• Prompt: All entries are to be transcribed exactly. Pictures are not part of the copy.

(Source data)
::::::
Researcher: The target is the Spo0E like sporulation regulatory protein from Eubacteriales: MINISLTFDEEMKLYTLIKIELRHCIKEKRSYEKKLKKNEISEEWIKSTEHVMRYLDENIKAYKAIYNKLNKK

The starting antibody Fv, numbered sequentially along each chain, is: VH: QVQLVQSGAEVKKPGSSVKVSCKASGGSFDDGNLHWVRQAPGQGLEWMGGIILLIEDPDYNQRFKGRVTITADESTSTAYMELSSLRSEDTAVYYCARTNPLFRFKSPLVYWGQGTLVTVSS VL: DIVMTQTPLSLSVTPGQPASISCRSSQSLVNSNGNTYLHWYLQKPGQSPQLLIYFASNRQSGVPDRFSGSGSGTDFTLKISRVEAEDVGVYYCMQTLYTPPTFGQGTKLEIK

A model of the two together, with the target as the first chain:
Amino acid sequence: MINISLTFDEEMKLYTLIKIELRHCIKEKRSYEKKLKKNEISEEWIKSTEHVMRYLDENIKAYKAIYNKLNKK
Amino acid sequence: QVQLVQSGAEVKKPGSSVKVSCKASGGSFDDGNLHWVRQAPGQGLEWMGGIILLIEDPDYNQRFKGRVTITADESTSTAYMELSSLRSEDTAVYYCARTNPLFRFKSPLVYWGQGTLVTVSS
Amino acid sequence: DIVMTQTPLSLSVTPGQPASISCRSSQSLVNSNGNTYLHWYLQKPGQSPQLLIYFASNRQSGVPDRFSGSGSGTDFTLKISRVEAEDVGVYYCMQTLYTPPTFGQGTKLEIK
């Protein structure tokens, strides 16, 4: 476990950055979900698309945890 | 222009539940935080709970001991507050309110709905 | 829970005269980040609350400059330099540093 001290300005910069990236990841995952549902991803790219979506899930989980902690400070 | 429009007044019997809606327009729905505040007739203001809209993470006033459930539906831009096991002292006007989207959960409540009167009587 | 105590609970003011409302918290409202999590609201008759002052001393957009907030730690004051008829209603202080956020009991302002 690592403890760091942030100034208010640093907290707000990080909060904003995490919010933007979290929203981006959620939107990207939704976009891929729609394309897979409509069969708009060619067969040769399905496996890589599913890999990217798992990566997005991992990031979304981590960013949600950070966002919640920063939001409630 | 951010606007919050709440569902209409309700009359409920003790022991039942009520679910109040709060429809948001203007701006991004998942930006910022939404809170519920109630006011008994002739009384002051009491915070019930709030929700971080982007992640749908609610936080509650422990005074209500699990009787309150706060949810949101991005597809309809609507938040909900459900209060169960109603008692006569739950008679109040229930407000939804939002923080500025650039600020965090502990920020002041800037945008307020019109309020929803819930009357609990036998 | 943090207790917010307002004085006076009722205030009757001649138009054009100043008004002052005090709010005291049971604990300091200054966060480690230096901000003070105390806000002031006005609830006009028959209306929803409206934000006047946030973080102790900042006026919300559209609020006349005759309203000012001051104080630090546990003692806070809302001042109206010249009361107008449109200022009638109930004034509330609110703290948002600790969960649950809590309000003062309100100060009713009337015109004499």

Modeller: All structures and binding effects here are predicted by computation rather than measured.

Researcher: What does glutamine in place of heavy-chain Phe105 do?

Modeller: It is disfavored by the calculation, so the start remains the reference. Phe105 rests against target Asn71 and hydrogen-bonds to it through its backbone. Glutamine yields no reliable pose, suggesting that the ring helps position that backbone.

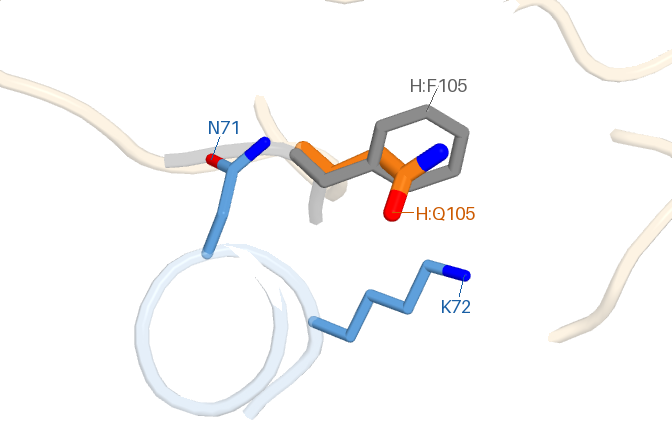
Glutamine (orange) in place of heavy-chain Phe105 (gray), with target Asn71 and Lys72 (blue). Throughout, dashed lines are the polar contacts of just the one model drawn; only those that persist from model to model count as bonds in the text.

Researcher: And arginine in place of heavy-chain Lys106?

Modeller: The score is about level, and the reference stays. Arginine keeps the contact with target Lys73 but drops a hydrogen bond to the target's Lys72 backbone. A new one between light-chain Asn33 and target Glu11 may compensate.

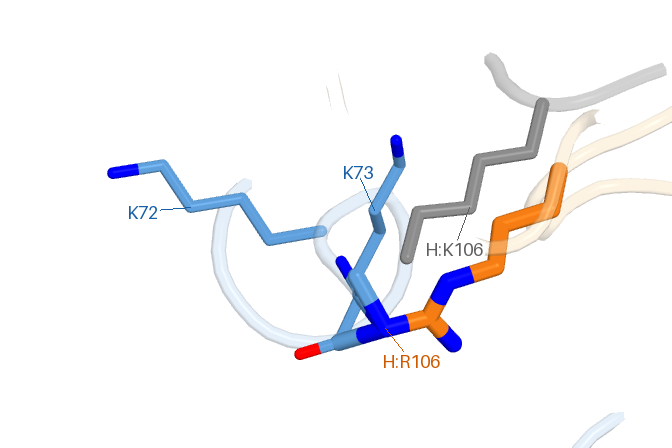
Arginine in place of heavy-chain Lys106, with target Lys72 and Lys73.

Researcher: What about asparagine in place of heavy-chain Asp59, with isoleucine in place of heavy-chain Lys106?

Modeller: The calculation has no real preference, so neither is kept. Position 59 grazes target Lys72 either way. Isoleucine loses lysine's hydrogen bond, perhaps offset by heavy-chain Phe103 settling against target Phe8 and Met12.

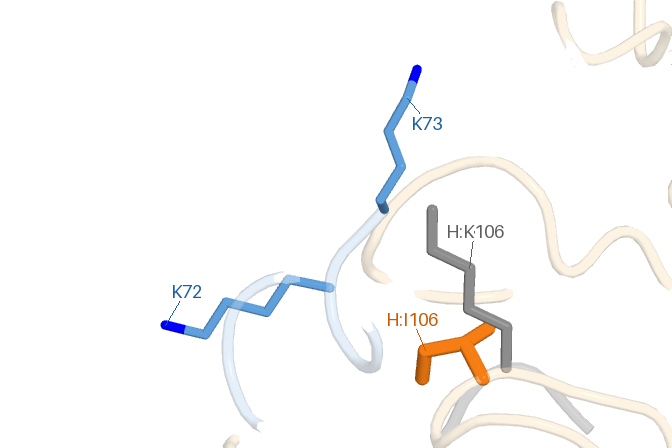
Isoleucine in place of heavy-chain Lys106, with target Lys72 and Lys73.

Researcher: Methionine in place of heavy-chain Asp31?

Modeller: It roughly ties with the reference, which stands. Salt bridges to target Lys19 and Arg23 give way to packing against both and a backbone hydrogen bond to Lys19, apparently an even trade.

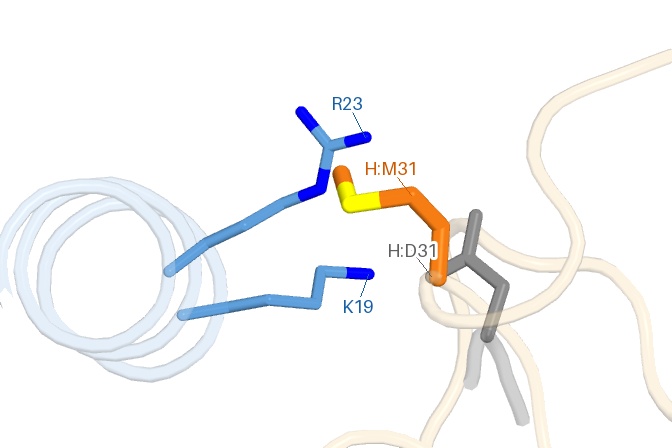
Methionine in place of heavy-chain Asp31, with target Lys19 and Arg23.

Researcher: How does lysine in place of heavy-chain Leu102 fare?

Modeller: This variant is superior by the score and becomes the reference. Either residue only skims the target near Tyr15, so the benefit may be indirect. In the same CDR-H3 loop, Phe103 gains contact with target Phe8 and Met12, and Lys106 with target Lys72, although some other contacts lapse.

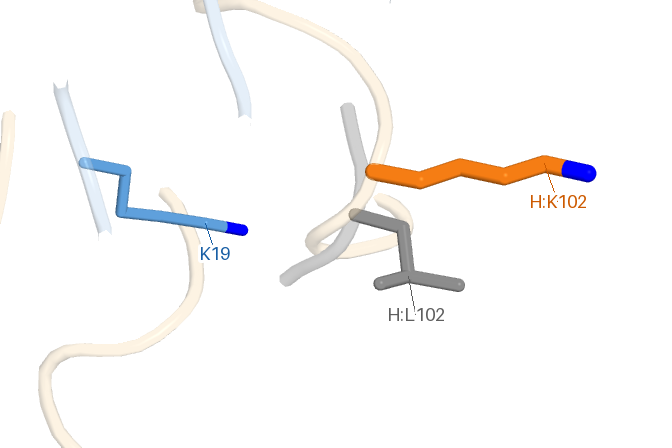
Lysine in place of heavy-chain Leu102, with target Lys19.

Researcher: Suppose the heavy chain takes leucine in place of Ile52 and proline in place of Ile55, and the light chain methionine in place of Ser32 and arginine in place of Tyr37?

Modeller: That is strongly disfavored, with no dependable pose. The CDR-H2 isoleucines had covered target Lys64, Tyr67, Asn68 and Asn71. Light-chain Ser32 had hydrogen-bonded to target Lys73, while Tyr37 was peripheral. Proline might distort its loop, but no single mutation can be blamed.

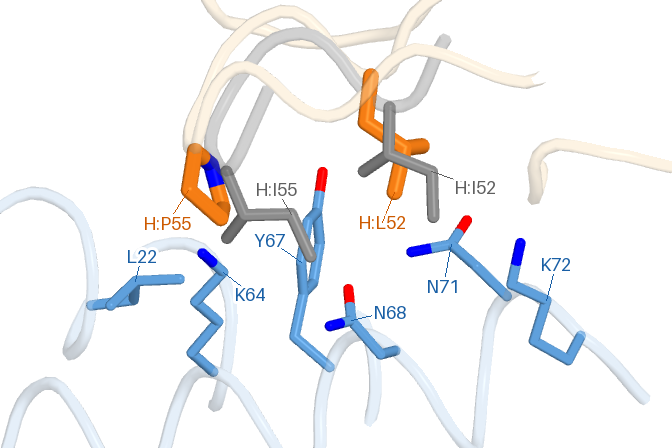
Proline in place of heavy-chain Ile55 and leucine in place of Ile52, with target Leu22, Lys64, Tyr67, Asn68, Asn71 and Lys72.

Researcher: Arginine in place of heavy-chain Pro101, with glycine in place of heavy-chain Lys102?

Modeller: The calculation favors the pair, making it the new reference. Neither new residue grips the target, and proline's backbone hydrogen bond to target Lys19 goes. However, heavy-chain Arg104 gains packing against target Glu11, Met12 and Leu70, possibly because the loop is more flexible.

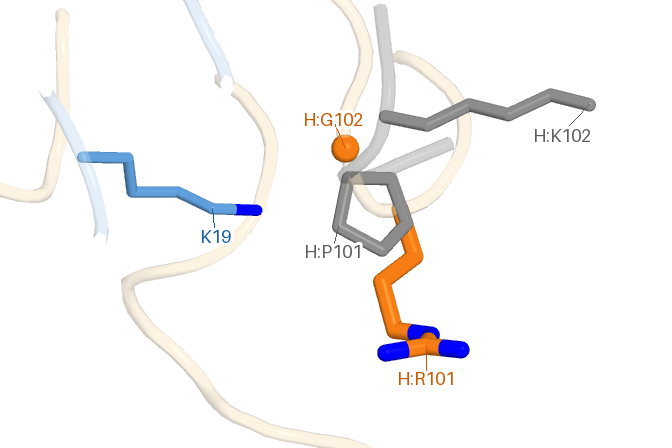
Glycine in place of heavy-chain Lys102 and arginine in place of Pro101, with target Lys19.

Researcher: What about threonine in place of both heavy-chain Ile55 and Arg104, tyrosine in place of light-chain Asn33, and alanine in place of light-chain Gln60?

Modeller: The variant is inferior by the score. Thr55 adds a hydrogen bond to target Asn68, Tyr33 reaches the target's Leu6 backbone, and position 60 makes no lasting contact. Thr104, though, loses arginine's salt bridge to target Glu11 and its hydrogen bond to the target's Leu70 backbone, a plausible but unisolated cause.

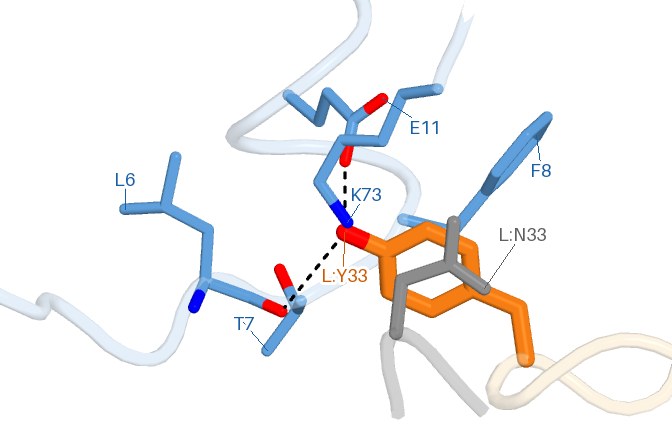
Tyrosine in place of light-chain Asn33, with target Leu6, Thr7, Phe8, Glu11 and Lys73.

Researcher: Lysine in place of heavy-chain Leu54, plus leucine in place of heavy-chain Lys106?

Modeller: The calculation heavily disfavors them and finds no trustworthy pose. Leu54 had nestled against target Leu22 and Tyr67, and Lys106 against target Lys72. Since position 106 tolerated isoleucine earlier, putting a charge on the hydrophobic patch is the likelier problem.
::::::
• Expected output:
Researcher: The target is the Spo0E like sporulation regulatory protein from Eubacteriales: MINISLTFDEEMKLYTLIKIELRHCIKEKRSYEKKLKKNEISEEWIKSTEHVMRYLDENIKAYKAIYNKLNKK

The starting antibody Fv, numbered sequentially along each chain, is: VH: QVQLVQSGAEVKKPGSSVKVSCKASGGSFDDGNLHWVRQAPGQGLEWMGGIILLIEDPDYNQRFKGRVTITADESTSTAYMELSSLRSEDTAVYYCARTNPLFRFKSPLVYWGQGTLVTVSS VL: DIVMTQTPLSLSVTPGQPASISCRSSQSLVNSNGNTYLHWYLQKPGQSPQLLIYFASNRQSGVPDRFSGSGSGTDFTLKISRVEAEDVGVYYCMQTLYTPPTFGQGTKLEIK

A model of the two together, with the target as the first chain:
Amino acid sequence: MINISLTFDEEMKLYTLIKIELRHCIKEKRSYEKKLKKNEISEEWIKSTEHVMRYLDENIKAYKAIYNKLNKK
Amino acid sequence: QVQLVQSGAEVKKPGSSVKVSCKASGGSFDDGNLHWVRQAPGQGLEWMGGIILLIEDPDYNQRFKGRVTITADESTSTAYMELSSLRSEDTAVYYCARTNPLFRFKSPLVYWGQGTLVTVSS
Amino acid sequence: DIVMTQTPLSLSVTPGQPASISCRSSQSLVNSNGNTYLHWYLQKPGQSPQLLIYFASNRQSGVPDRFSGSGSGTDFTLKISRVEAEDVGVYYCMQTLYTPPTFGQGTKLEIK
């Protein structure tokens, strides 16, 4: 476990950055979900698309945890 | 222009539940935080709970001991507050309110709905 | 829970005269980040609350400059330099540093 001290300005910069990236990841995952549902991803790219979506899930989980902690400070 | 429009007044019997809606327009729905505040007739203001809209993470006033459930539906831009096991002292006007989207959960409540009167009587 | 105590609970003011409302918290409202999590609201008759002052001393957009907030730690004051008829209603202080956020009991302002 690592403890760091942030100034208010640093907290707000990080909060904003995490919010933007979290929203981006959620939107990207939704976009891929729609394309897979409509069969708009060619067969040769399905496996890589599913890999990217798992990566997005991992990031979304981590960013949600950070966002919640920063939001409630 | 951010606007919050709440569902209409309700009359409920003790022991039942009520679910109040709060429809948001203007701006991004998942930006910022939404809170519920109630006011008994002739009384002051009491915070019930709030929700971080982007992640749908609610936080509650422990005074209500699990009787309150706060949810949101991005597809309809609507938040909900459900209060169960109603008692006569739950008679109040229930407000939804939002923080500025650039600020965090502990920020002041800037945008307020019109309020929803819930009357609990036998 | 943090207790917010307002004085006076009722205030009757001649138009054009100043008004002052005090709010005291049971604990300091200054966060480690230096901000003070105390806000002031006005609830006009028959209306929803409206934000006047946030973080102790900042006026919300559209609020006349005759309203000012001051104080630090546990003692806070809302001042109206010249009361107008449109200022009638109930004034509330609110703290948002600790969960649950809590309000003062309100100060009713009337015109004499």

Modeller: All structures and binding effects here are predicted by computation rather than measured.

Researcher: What does glutamine in place of heavy-chain Phe105 do?

Modeller: It is disfavored by the calculation, so the start remains the reference. Phe105 rests against target Asn71 and hydrogen-bonds to it through its backbone. Glutamine yields no reliable pose, suggesting that the ring helps position that backbone.

Glutamine (orange) in place of heavy-chain Phe105 (gray), with target Asn71 and Lys72 (blue). Throughout, dashed lines are the polar contacts of just the one model drawn; only those that persist from model to model count as bonds in the text.

Researcher: And arginine in place of heavy-chain Lys106?

Modeller: The score is about level, and the reference stays. Arginine keeps the contact with target Lys73 but drops a hydrogen bond to the target's Lys72 backbone. A new one between light-chain Asn33 and target Glu11 may compensate.

Arginine in place of heavy-chain Lys106, with target Lys72 and Lys73.

Researcher: What about asparagine in place of heavy-chain Asp59, with isoleucine in place of heavy-chain Lys106?

Modeller: The calculation has no real preference, so neither is kept. Position 59 grazes target Lys72 either way. Isoleucine loses lysine's hydrogen bond, perhaps offset by heavy-chain Phe103 settling against target Phe8 and Met12.

Isoleucine in place of heavy-chain Lys106, with target Lys72 and Lys73.

Researcher: Methionine in place of heavy-chain Asp31?

Modeller: It roughly ties with the reference, which stands. Salt bridges to target Lys19 and Arg23 give way to packing against both and a backbone hydrogen bond to Lys19, apparently an even trade.

Methionine in place of heavy-chain Asp31, with target Lys19 and Arg23.

Researcher: How does lysine in place of heavy-chain Leu102 fare?

Modeller: This variant is superior by the score and becomes the reference. Either residue only skims the target near Tyr15, so the benefit may be indirect. In the same CDR-H3 loop, Phe103 gains contact with target Phe8 and Met12, and Lys106 with target Lys72, although some other contacts lapse.

Lysine in place of heavy-chain Leu102, with target Lys19.

Researcher: Suppose the heavy chain takes leucine in place of Ile52 and proline in place of Ile55, and the light chain methionine in place of Ser32 and arginine in place of Tyr37?

Modeller: That is strongly disfavored, with no dependable pose. The CDR-H2 isoleucines had covered target Lys64, Tyr67, Asn68 and Asn71. Light-chain Ser32 had hydrogen-bonded to target Lys73, while Tyr37 was peripheral. Proline might distort its loop, but no single mutation can be blamed.

Proline in place of heavy-chain Ile55 and leucine in place of Ile52, with target Leu22, Lys64, Tyr67, Asn68, Asn71 and Lys72.

Researcher: Arginine in place of heavy-chain Pro101, with glycine in place of heavy-chain Lys102?

Modeller: The calculation favors the pair, making it the new reference. Neither new residue grips the target, and proline's backbone hydrogen bond to target Lys19 goes. However, heavy-chain Arg104 gains packing against target Glu11, Met12 and Leu70, possibly because the loop is more flexible.

Glycine in place of heavy-chain Lys102 and arginine in place of Pro101, with target Lys19.

Researcher: What about threonine in place of both heavy-chain Ile55 and Arg104, tyrosine in place of light-chain Asn33, and alanine in place of light-chain Gln60?

Modeller: The variant is inferior by the score. Thr55 adds a hydrogen bond to target Asn68, Tyr33 reaches the target's Leu6 backbone, and position 60 makes no lasting contact. Thr104, though, loses arginine's salt bridge to target Glu11 and its hydrogen bond to the target's Leu70 backbone, a plausible but unisolated cause.

Tyrosine in place of light-chain Asn33, with target Leu6, Thr7, Phe8, Glu11 and Lys73.

Researcher: Lysine in place of heavy-chain Leu54, plus leucine in place of heavy-chain Lys106?

Modeller: The calculation heavily disfavors them and finds no trustworthy pose. Leu54 had nestled against target Leu22 and Tyr67, and Lys106 against target Lys72. Since position 106 tolerated isoleucine earlier, putting a charge on the hydrophobic patch is the likelier problem.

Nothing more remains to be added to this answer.